- [What to work on]:
Below are the data; count the lines with the string "backbone" in them and give that number only.

● ● ● ● ●

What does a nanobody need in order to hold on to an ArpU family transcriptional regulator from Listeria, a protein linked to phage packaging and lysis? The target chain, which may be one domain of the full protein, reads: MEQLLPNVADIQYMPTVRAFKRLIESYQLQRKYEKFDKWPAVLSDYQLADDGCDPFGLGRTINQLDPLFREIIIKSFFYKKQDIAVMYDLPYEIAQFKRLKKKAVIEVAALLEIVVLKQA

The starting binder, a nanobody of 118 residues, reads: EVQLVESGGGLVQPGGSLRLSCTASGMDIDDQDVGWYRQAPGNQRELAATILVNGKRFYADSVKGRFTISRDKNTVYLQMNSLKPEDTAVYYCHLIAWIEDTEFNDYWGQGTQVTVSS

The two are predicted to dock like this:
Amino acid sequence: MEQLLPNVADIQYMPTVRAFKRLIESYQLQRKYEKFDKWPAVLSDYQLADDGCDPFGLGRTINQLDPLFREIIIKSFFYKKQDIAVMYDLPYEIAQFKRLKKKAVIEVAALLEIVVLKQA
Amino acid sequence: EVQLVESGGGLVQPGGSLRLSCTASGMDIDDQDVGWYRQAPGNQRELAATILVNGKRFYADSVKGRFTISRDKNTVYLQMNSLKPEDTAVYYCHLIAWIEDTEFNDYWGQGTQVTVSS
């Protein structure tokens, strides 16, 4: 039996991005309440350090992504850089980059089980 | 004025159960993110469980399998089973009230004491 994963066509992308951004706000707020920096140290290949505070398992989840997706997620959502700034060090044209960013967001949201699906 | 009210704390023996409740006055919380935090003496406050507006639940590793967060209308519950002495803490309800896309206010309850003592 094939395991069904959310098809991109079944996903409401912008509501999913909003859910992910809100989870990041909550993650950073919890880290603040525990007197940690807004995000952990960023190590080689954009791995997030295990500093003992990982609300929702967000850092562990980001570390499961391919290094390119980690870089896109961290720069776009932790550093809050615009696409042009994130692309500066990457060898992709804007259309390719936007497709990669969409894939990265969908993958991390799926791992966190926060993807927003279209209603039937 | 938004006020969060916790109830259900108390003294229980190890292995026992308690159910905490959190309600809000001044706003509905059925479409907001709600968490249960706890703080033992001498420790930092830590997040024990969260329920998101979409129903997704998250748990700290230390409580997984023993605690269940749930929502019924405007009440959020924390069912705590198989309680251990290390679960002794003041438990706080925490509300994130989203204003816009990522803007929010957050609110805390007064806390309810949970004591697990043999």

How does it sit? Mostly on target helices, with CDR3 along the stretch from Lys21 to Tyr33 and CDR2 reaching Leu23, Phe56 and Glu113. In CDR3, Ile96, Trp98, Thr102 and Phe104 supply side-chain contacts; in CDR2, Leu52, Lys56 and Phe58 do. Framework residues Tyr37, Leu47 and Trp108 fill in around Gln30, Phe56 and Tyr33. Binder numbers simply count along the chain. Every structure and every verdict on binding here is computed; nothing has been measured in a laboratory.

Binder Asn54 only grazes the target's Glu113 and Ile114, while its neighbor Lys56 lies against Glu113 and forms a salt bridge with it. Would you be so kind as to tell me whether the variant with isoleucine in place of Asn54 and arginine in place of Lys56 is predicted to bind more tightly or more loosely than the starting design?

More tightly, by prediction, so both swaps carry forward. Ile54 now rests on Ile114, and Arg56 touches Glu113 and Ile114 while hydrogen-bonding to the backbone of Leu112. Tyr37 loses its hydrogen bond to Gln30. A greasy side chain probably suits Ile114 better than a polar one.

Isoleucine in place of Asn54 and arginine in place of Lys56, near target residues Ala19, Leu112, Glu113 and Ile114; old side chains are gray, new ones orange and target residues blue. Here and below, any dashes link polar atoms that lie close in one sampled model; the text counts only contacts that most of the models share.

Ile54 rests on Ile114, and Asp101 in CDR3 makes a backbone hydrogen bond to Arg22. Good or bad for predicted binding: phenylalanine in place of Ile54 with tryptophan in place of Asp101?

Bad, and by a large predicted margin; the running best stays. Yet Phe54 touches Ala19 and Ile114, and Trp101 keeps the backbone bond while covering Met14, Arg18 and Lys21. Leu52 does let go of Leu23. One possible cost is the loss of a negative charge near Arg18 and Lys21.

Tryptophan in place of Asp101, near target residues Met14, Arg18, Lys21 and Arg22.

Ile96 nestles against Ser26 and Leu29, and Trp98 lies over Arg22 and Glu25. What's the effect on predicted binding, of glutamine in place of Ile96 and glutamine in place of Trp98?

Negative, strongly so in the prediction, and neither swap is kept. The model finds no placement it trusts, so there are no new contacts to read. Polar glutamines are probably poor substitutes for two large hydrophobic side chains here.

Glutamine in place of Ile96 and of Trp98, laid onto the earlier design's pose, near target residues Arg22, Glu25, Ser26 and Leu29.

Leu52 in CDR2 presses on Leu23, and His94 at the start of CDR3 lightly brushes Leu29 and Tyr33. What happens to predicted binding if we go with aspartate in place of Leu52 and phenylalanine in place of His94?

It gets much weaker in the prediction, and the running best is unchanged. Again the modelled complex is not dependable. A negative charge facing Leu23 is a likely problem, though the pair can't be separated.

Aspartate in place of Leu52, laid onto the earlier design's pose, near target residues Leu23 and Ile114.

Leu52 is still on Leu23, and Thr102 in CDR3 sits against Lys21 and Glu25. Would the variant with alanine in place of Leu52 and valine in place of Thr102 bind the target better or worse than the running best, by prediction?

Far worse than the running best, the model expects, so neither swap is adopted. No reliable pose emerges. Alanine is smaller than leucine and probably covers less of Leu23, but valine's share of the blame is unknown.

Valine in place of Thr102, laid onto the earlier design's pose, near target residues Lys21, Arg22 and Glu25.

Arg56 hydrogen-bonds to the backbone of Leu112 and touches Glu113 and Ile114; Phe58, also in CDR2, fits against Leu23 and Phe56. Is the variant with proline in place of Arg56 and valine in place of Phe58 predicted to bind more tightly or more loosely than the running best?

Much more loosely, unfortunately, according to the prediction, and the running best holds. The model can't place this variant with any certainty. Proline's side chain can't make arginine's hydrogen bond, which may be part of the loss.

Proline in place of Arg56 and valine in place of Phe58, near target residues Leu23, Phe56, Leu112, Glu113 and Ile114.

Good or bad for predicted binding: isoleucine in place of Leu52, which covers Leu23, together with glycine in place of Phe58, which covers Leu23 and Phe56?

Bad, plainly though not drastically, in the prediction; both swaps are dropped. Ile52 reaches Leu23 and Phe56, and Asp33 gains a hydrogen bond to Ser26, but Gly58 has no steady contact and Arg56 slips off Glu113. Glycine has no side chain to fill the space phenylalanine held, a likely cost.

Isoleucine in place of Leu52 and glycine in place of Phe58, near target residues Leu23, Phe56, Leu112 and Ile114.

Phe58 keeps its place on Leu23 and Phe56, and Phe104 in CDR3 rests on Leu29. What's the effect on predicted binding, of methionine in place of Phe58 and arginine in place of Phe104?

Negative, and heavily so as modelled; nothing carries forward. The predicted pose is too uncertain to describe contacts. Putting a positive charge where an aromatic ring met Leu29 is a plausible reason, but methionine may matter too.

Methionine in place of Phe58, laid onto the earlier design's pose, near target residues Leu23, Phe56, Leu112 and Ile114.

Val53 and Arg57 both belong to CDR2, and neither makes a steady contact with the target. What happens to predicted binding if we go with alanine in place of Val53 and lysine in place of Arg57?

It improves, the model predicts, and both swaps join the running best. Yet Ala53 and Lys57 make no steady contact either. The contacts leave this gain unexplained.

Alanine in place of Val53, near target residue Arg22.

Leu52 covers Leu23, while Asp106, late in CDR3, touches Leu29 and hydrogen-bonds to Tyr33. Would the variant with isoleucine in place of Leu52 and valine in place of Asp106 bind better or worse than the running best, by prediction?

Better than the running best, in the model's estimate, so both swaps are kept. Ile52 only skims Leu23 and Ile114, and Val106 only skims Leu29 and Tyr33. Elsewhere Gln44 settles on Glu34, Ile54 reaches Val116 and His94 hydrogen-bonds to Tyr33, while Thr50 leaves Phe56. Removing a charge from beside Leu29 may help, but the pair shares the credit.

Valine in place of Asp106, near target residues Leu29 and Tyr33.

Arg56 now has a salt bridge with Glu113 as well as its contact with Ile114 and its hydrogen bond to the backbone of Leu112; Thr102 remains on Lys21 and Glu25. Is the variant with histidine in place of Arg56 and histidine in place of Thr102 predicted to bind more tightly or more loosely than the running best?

● ● ● ● ●

- [Exercise output]:
5